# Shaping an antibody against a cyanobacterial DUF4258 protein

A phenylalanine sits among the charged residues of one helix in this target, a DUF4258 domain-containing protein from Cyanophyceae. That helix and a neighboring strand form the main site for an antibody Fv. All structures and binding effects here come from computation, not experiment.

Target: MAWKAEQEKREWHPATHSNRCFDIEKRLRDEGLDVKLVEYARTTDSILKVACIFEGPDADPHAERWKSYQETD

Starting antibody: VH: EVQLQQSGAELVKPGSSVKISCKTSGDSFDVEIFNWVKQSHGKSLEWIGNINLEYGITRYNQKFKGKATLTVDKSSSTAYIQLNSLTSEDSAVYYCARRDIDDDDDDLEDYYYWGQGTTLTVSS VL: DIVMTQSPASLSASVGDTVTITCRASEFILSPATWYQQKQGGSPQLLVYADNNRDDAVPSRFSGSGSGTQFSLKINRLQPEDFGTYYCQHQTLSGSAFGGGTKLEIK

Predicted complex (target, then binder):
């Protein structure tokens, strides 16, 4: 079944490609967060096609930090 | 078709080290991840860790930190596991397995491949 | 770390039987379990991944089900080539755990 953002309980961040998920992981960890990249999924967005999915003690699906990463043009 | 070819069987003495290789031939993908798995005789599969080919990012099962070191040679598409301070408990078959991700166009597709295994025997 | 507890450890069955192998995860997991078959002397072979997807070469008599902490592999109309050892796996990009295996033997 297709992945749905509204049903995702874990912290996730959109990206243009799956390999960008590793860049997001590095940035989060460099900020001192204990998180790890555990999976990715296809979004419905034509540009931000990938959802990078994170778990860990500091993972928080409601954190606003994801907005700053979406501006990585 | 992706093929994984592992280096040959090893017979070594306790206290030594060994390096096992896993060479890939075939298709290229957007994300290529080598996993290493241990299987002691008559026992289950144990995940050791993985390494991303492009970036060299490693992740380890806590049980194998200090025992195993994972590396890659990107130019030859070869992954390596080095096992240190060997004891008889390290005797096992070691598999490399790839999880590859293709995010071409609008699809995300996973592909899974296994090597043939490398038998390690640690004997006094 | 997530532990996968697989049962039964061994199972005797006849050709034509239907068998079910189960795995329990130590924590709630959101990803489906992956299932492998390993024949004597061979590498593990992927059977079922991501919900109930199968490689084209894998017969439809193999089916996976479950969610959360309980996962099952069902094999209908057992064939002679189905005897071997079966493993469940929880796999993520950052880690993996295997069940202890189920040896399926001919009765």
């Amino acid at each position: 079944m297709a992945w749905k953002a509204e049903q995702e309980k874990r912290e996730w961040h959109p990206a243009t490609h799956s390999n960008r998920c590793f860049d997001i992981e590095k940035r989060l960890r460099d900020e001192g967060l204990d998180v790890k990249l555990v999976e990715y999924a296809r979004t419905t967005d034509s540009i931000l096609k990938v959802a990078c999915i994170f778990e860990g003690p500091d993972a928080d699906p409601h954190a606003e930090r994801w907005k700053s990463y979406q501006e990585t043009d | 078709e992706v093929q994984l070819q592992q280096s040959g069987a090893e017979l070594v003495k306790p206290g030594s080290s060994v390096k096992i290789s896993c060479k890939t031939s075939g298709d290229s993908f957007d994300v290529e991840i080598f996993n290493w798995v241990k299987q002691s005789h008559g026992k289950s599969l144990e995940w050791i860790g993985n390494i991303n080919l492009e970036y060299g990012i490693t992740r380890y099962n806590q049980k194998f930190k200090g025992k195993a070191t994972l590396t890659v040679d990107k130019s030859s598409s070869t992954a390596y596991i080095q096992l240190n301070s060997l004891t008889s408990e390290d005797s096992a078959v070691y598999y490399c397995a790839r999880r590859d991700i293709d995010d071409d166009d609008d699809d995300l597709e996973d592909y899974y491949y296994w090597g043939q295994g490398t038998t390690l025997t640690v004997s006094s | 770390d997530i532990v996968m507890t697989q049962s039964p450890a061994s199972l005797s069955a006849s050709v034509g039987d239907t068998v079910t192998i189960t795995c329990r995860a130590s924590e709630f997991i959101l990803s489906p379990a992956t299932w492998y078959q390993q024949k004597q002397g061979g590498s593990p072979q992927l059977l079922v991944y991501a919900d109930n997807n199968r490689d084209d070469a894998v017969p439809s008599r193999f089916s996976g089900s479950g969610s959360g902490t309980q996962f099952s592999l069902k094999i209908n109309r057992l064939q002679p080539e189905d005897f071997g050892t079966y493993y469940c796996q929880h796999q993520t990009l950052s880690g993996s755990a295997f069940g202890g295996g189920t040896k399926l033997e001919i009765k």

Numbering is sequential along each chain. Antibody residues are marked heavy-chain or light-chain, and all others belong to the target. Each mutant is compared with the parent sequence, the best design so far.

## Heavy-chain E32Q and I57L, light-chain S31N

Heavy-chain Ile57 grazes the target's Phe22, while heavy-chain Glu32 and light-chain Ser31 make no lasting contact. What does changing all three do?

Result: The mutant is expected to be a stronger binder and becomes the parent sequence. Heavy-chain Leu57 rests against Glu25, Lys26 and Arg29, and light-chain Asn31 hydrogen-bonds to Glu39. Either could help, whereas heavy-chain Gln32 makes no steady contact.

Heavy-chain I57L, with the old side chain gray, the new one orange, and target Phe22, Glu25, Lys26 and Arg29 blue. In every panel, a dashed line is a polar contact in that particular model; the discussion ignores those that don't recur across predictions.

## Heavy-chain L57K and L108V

- Exercise prompt
Reproduce all of the material verbatim.

- Reply
# Shaping an antibody against a cyanobacterial DUF4258 protein

A phenylalanine sits among the charged residues of one helix in this target, a DUF4258 domain-containing protein from Cyanophyceae. That helix and a neighboring strand form the main site for an antibody Fv. All structures and binding effects here come from computation, not experiment.

Target: MAWKAEQEKREWHPATHSNRCFDIEKRLRDEGLDVKLVEYARTTDSILKVACIFEGPDADPHAERWKSYQETD

Starting antibody: VH: EVQLQQSGAELVKPGSSVKISCKTSGDSFDVEIFNWVKQSHGKSLEWIGNINLEYGITRYNQKFKGKATLTVDKSSSTAYIQLNSLTSEDSAVYYCARRDIDDDDDDLEDYYYWGQGTTLTVSS VL: DIVMTQSPASLSASVGDTVTITCRASEFILSPATWYQQKQGGSPQLLVYADNNRDDAVPSRFSGSGSGTQFSLKINRLQPEDFGTYYCQHQTLSGSAFGGGTKLEIK

Predicted complex (target, then binder):
């Protein structure tokens, strides 16, 4: 079944490609967060096609930090 | 078709080290991840860790930190596991397995491949 | 770390039987379990991944089900080539755990 953002309980961040998920992981960890990249999924967005999915003690699906990463043009 | 070819069987003495290789031939993908798995005789599969080919990012099962070191040679598409301070408990078959991700166009597709295994025997 | 507890450890069955192998995860997991078959002397072979997807070469008599902490592999109309050892796996990009295996033997 297709992945749905509204049903995702874990912290996730959109990206243009799956390999960008590793860049997001590095940035989060460099900020001192204990998180790890555990999976990715296809979004419905034509540009931000990938959802990078994170778990860990500091993972928080409601954190606003994801907005700053979406501006990585 | 992706093929994984592992280096040959090893017979070594306790206290030594060994390096096992896993060479890939075939298709290229957007994300290529080598996993290493241990299987002691008559026992289950144990995940050791993985390494991303492009970036060299490693992740380890806590049980194998200090025992195993994972590396890659990107130019030859070869992954390596080095096992240190060997004891008889390290005797096992070691598999490399790839999880590859293709995010071409609008699809995300996973592909899974296994090597043939490398038998390690640690004997006094 | 997530532990996968697989049962039964061994199972005797006849050709034509239907068998079910189960795995329990130590924590709630959101990803489906992956299932492998390993024949004597061979590498593990992927059977079922991501919900109930199968490689084209894998017969439809193999089916996976479950969610959360309980996962099952069902094999209908057992064939002679189905005897071997079966493993469940929880796999993520950052880690993996295997069940202890189920040896399926001919009765």
């Amino acid at each position: 079944m297709a992945w749905k953002a509204e049903q995702e309980k874990r912290e996730w961040h959109p990206a243009t490609h799956s390999n960008r998920c590793f860049d997001i992981e590095k940035r989060l960890r460099d900020e001192g967060l204990d998180v790890k990249l555990v999976e990715y999924a296809r979004t419905t967005d034509s540009i931000l096609k990938v959802a990078c999915i994170f778990e860990g003690p500091d993972a928080d699906p409601h954190a606003e930090r994801w907005k700053s990463y979406q501006e990585t043009d | 078709e992706v093929q994984l070819q592992q280096s040959g069987a090893e017979l070594v003495k306790p206290g030594s080290s060994v390096k096992i290789s896993c060479k890939t031939s075939g298709d290229s993908f957007d994300v290529e991840i080598f996993n290493w798995v241990k299987q002691s005789h008559g026992k289950s599969l144990e995940w050791i860790g993985n390494i991303n080919l492009e970036y060299g990012i490693t992740r380890y099962n806590q049980k194998f930190k200090g025992k195993a070191t994972l590396t890659v040679d990107k130019s030859s598409s070869t992954a390596y596991i080095q096992l240190n301070s060997l004891t008889s408990e390290d005797s096992a078959v070691y598999y490399c397995a790839r999880r590859d991700i293709d995010d071409d166009d609008d699809d995300l597709e996973d592909y899974y491949y296994w090597g043939q295994g490398t038998t390690l025997t640690v004997s006094s | 770390d997530i532990v996968m507890t697989q049962s039964p450890a061994s199972l005797s069955a006849s050709v034509g039987d239907t068998v079910t192998i189960t795995c329990r995860a130590s924590e709630f997991i959101l990803s489906p379990a992956t299932w492998y078959q390993q024949k004597q002397g061979g590498s593990p072979q992927l059977l079922v991944y991501a919900d109930n997807n199968r490689d084209d070469a894998v017969p439809s008599r193999f089916s996976g089900s479950g969610s959360g902490t309980q996962f099952s592999l069902k094999i209908n109309r057992l064939q002679p080539e189905d005897f071997g050892t079966y493993y469940c796996q929880h796999q993520t990009l950052s880690g993996s755990a295997f069940g202890g295996g189920t040896k399926l033997e001919i009765k």

Numbering is sequential along each chain. Antibody residues are marked heavy-chain or light-chain, and all others belong to the target. Each mutant is compared with the parent sequence, the best design so far.

## Heavy-chain E32Q and I57L, light-chain S31N

Heavy-chain Ile57 grazes the target's Phe22, while heavy-chain Glu32 and light-chain Ser31 make no lasting contact. What does changing all three do?

Result: The mutant is expected to be a stronger binder and becomes the parent sequence. Heavy-chain Leu57 rests against Glu25, Lys26 and Arg29, and light-chain Asn31 hydrogen-bonds to Glu39. Either could help, whereas heavy-chain Gln32 makes no steady contact.

Heavy-chain I57L, with the old side chain gray, the new one orange, and target Phe22, Glu25, Lys26 and Arg29 blue. In every panel, a dashed line is a polar contact in that particular model; the discussion ignores those that don't recur across predictions.

## Heavy-chain L57K and L108V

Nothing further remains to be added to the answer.